Compliance & governance
| Concern | Risk | Mitigation |
|---|---|---|
| Data residency | Prompts sent to US-based APIs may violate EU data residency | Use regional endpoints (Azure OpenAI), self-host, or on-premise models |
| GDPR (right to erasure) | User data in training data cannot be selectively removed | Don't fine-tune on user data without consent; use RAG instead (deletable) |
| Audit logging | No record of what the model was asked or answered | Log all prompts, completions, token usage, and model versions |
| Cost controls | Runaway API costs from bugs or abuse | Per-user rate limits, daily spend caps, budget alerts |
| API key management | Leaked keys = unauthorized usage and billing | Rotate regularly, use short-lived tokens, scope permissions |
Hallucination mitigation
- Grounding — use RAG to provide factual context; instruct the model to only answer from provided sources
- Citations — require the model to cite specific passages from retrieved documents
- Confidence thresholds — use logprobs (token probabilities) to detect low-confidence generations
- Structured output — constrain output to JSON schemas, reducing free-form hallucination
- Multi-model verification — use a second model to fact-check the first model's output
Never trust LLM output for safety-critical decisions without human review or automated verification. LLMs can generate confident, well-formatted text that is factually wrong. Always validate against authoritative sources, especially for medical, legal, and financial applications.
Production Checklist
- Choose the right model size — start with the smallest model that meets your quality threshold. Benchmark on your specific task before committing. A fine-tuned 8B model may outperform a generic 70B model on your domain.
- Size your hardware — calculate VRAM needs: model weights + KV cache + overhead. Plan for peak concurrent requests, not average. Include 10–20% memory headroom for stability.
- Pick a quantization strategy — use AWQ for GPU serving (vLLM), GGUF for CPU+GPU hybrid (Ollama). Benchmark quality on your eval set before and after quantization. Q4 is the sweet spot for most deployments.
- Deploy with a production serving framework — use vLLM or TensorRT-LLM, not raw HuggingFace Transformers. Enable continuous batching and PagedAttention for throughput. Set
max-model-lento limit KV cache growth. - Implement health checks and monitoring — monitor GPU utilization, VRAM usage, request latency (P50/P95/P99), throughput (tokens/sec), queue depth, and error rates. Alert on GPU memory > 90%, latency spikes, and OOM kills.
- Set up input/output guardrails — filter PII from inputs before they reach the model. Validate outputs against schemas. Use safety classifiers (Llama Guard) for user-facing applications. Log everything.
- Implement rate limiting and cost controls — per-user, per-API-key, and global rate limits. Set daily/monthly spend caps for API-based models. Monitor token consumption and alert on anomalies.
- Plan for model updates — pin exact model versions (not "latest"). Test new model versions against your eval suite before deployment. Use blue-green or canary deployment patterns for model swaps.

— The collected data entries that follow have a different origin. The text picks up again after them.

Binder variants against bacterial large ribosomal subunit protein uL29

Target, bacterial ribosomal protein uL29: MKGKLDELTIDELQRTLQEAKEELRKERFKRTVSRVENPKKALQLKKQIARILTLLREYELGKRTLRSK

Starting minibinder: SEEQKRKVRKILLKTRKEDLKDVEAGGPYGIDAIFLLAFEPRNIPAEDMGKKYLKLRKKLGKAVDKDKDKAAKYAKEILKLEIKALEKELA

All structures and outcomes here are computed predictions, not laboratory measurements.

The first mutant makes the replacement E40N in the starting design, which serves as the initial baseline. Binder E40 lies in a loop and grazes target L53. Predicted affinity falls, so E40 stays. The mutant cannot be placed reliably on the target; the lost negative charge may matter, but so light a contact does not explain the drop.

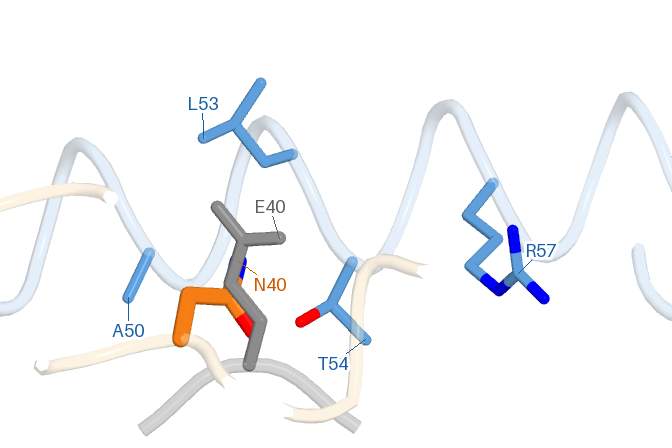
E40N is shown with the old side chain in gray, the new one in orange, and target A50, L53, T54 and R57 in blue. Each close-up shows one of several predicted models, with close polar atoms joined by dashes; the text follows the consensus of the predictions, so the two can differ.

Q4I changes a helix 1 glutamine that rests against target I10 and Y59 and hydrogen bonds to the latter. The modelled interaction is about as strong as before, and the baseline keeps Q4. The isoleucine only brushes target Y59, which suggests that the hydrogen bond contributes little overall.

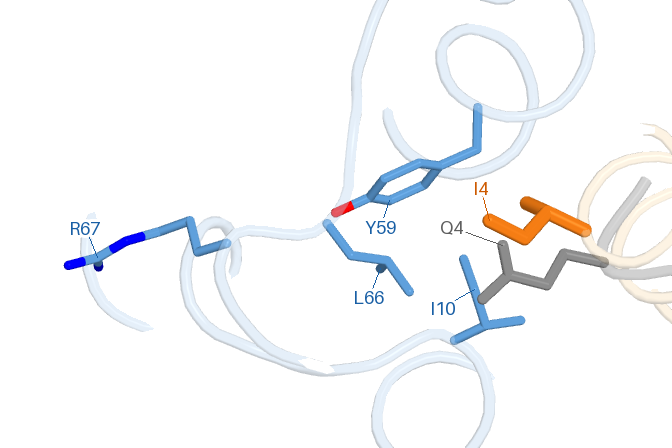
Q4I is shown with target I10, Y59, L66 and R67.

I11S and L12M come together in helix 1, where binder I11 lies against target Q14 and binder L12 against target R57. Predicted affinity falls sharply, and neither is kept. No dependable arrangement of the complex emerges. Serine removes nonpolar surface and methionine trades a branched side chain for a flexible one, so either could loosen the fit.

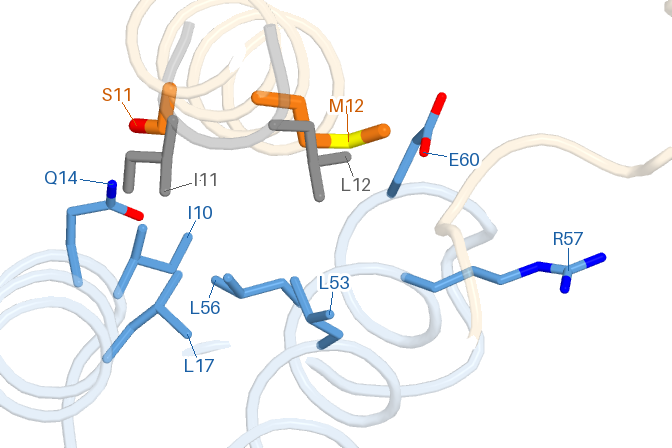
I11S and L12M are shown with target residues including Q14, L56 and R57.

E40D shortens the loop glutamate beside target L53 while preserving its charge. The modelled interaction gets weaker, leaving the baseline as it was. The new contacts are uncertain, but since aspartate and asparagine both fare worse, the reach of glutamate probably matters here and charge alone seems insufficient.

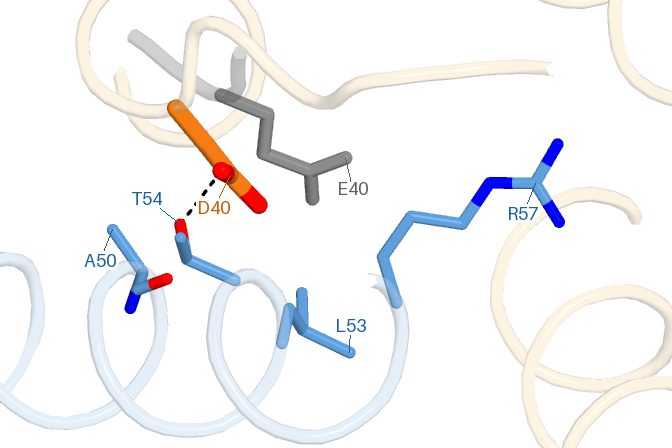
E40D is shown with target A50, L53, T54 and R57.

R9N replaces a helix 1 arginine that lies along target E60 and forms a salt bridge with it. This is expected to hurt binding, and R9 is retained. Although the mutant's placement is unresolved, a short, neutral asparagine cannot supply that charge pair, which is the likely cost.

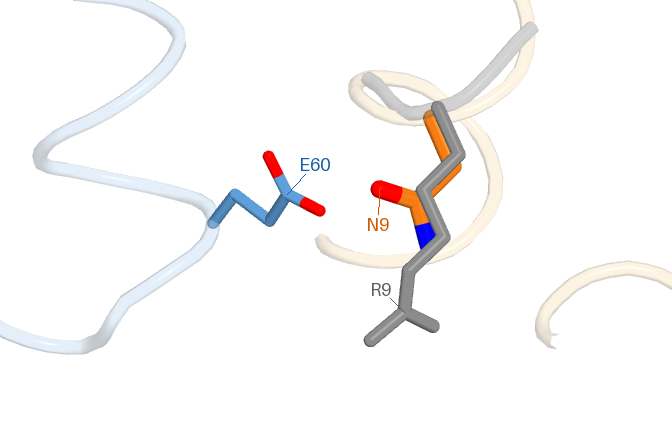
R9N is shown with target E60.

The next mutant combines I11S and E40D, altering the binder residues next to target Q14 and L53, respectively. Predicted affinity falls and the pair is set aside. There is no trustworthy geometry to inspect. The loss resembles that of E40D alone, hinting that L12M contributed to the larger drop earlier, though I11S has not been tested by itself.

- Secure API keys and endpoints — use short-lived tokens or API gateways. Never expose model serving endpoints directly to the internet. mTLS between services. Rotate keys regularly.

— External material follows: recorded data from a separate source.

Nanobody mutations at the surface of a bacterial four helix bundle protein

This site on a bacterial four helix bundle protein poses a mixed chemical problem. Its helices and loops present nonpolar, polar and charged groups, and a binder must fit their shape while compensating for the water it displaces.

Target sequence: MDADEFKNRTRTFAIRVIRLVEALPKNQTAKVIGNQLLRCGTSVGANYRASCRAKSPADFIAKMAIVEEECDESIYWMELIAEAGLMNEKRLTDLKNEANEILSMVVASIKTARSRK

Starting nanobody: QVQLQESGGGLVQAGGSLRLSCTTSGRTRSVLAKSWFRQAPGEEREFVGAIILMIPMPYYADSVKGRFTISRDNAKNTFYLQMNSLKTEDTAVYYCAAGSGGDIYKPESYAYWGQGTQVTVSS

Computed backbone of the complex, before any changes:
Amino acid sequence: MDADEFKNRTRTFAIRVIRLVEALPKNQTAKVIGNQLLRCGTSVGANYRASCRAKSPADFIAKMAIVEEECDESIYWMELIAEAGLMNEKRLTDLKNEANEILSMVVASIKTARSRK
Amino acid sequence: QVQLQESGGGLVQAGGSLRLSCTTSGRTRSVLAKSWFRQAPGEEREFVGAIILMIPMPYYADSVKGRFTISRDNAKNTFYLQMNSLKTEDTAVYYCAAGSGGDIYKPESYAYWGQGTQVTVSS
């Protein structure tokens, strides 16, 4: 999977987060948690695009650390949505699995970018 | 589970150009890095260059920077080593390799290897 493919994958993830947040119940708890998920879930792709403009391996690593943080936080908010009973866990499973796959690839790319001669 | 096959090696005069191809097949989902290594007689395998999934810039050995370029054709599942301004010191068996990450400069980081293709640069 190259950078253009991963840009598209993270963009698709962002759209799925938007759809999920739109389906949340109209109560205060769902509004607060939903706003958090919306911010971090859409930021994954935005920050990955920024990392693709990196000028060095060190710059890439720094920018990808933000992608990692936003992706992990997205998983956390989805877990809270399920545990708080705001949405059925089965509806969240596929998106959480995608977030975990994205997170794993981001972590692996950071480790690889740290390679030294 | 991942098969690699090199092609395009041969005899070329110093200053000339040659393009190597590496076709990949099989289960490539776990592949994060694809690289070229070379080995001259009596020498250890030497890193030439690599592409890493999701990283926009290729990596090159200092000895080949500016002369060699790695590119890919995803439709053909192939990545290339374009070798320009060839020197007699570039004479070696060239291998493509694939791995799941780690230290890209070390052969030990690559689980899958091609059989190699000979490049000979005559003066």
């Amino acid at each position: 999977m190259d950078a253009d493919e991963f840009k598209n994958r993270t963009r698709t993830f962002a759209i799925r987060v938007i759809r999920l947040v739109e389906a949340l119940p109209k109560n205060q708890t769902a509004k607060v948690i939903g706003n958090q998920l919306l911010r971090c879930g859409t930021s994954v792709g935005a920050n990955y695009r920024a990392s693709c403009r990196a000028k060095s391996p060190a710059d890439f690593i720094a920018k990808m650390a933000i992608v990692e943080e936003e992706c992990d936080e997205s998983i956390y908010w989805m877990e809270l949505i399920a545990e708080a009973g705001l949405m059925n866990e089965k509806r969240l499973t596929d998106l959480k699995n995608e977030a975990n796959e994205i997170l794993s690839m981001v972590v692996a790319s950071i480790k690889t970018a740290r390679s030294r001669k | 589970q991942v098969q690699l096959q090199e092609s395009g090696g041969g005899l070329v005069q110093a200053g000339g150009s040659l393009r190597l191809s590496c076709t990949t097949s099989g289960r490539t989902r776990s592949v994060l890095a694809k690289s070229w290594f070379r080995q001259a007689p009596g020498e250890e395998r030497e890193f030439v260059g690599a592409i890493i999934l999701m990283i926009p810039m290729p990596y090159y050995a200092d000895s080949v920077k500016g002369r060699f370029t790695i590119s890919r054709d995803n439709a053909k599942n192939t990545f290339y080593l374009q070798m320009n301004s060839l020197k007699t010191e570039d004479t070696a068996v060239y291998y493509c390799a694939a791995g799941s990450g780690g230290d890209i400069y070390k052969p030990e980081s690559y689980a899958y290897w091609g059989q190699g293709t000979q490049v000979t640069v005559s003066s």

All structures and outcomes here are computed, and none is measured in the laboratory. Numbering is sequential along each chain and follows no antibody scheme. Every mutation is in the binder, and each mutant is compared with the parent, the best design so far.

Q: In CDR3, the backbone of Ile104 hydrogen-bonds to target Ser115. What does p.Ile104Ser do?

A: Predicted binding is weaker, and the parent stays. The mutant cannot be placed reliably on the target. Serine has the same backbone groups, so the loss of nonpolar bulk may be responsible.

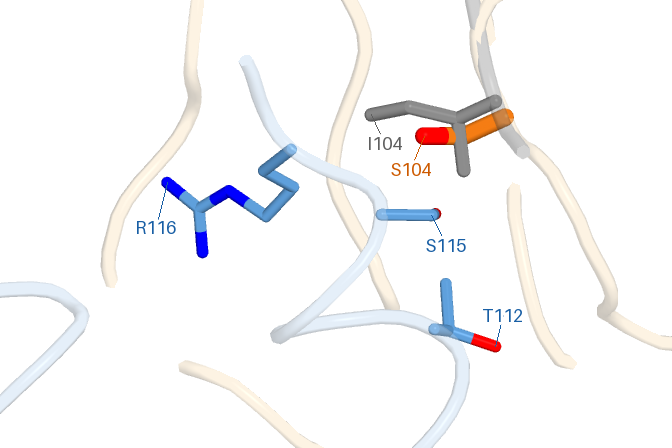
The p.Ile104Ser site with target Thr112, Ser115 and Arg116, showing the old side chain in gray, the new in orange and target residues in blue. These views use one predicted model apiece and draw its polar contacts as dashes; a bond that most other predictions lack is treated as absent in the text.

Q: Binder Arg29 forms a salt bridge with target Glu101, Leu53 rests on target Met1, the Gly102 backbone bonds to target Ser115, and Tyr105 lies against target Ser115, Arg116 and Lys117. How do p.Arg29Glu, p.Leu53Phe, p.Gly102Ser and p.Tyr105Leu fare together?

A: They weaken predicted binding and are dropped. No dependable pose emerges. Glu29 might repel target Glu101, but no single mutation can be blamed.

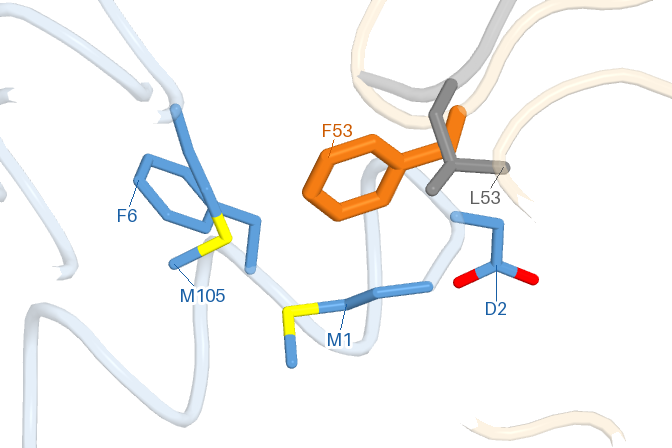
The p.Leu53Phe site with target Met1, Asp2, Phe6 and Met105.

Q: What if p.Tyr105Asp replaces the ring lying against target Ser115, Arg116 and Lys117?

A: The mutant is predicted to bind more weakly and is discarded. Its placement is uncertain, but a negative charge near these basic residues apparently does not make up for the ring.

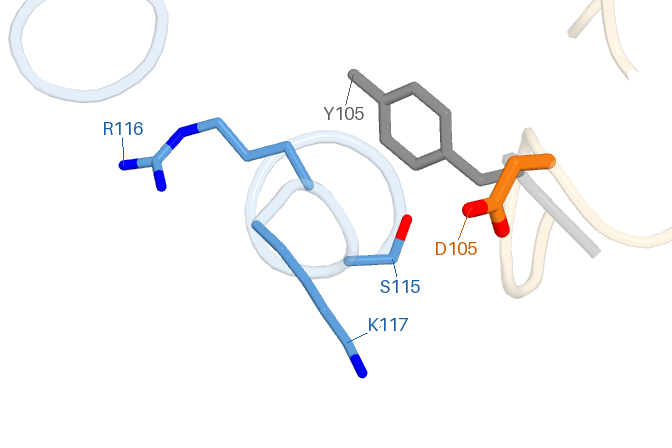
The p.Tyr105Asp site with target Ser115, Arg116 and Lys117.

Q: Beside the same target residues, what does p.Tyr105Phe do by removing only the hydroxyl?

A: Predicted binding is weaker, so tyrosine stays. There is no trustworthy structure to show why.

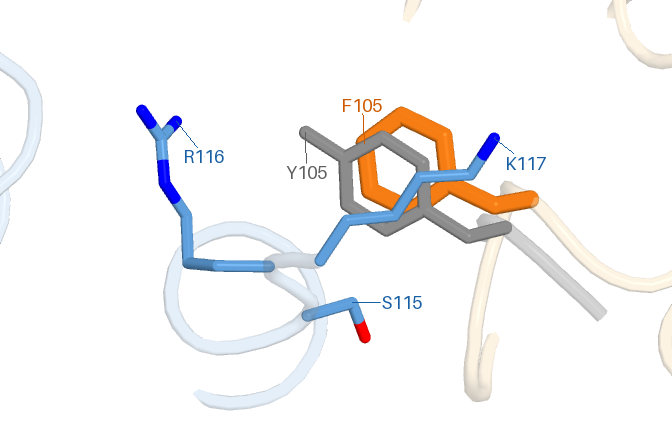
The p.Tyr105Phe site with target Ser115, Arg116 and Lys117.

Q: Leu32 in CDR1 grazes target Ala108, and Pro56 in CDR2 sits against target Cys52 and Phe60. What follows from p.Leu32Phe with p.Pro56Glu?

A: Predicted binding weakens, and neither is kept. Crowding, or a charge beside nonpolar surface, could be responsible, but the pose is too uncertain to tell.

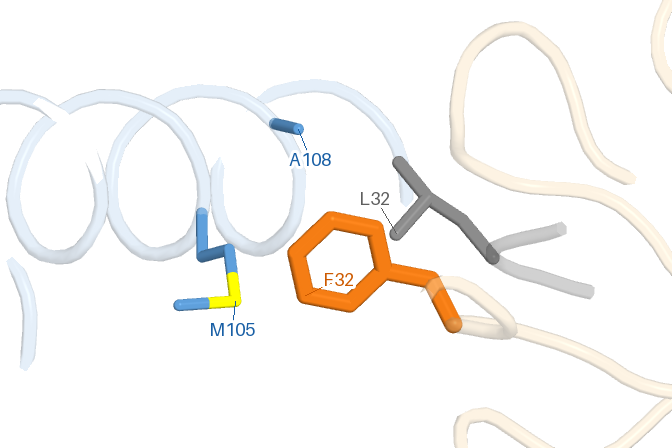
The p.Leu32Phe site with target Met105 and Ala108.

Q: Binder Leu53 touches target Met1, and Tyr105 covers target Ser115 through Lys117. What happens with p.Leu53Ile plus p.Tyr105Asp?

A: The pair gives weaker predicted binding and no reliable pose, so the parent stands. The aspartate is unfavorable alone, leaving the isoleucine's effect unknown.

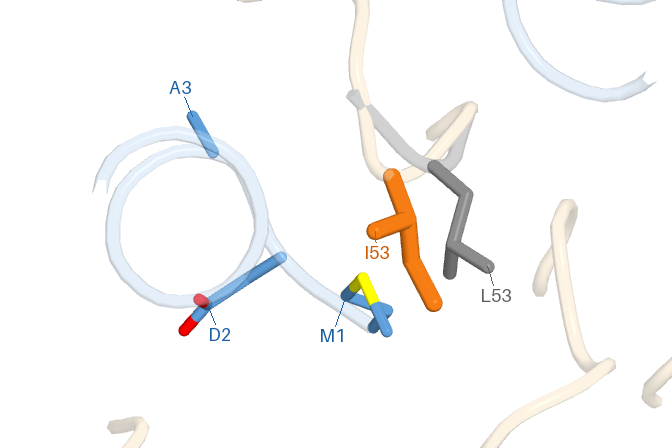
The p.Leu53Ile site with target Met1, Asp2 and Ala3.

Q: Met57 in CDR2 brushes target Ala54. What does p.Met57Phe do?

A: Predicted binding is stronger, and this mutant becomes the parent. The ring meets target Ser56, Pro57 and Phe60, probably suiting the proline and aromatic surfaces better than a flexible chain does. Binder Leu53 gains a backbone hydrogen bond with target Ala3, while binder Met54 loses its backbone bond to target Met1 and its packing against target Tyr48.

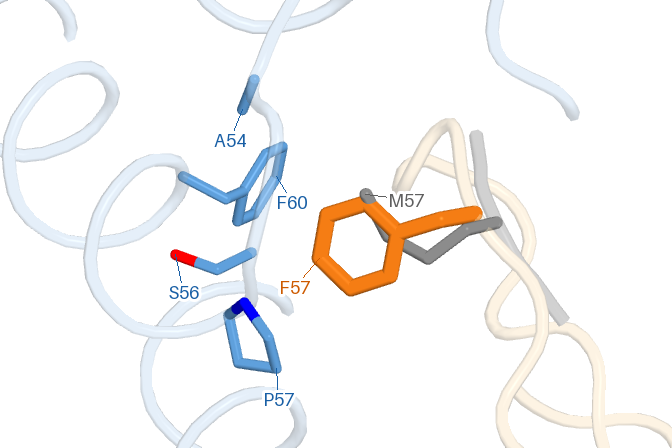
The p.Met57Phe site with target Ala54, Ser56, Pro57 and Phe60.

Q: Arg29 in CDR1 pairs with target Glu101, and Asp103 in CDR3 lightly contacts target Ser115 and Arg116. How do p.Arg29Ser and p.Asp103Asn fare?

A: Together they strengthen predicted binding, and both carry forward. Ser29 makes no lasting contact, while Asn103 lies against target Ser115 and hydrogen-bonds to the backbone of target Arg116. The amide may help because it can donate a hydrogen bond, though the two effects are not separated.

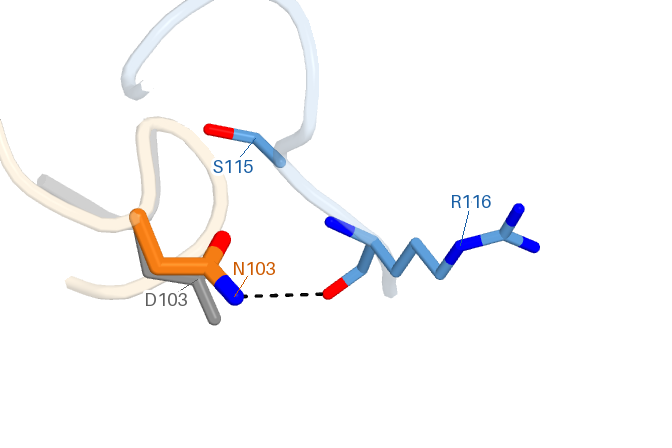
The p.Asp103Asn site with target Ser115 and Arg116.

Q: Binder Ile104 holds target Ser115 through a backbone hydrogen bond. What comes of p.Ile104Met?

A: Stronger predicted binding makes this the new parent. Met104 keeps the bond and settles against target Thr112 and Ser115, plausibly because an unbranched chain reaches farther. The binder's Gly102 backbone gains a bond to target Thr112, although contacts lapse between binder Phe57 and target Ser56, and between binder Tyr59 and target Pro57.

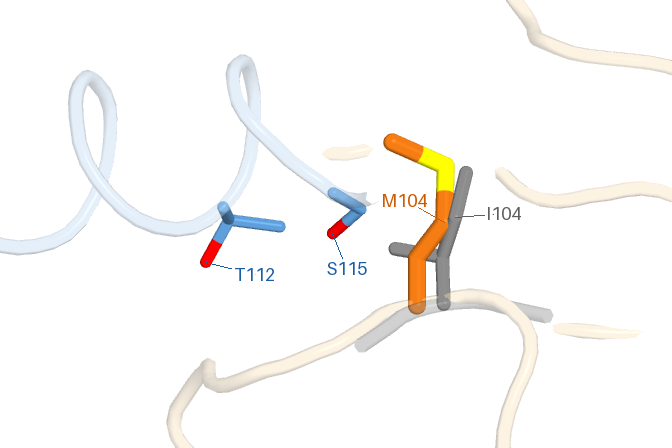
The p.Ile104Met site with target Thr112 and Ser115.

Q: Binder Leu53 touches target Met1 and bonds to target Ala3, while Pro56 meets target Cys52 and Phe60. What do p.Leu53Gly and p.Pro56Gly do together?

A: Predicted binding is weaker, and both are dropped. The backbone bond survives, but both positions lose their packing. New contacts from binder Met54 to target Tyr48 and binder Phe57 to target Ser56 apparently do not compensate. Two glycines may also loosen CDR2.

- Build an evaluation pipeline — automated tests with golden datasets for accuracy, hallucination rate, latency, and cost. Run evals on every model change, prompt change, and RAG pipeline change.
- Configure autoscaling — scale GPU replicas based on request queue depth, not CPU utilization. Use data parallelism (multiple model replicas) for throughput scaling. Pre-warm replicas to avoid cold start latency.
- Document your architecture — record model choice rationale, quantization method, hardware specs, prompt templates, RAG pipeline details, and fallback strategies. Future you will thank present you.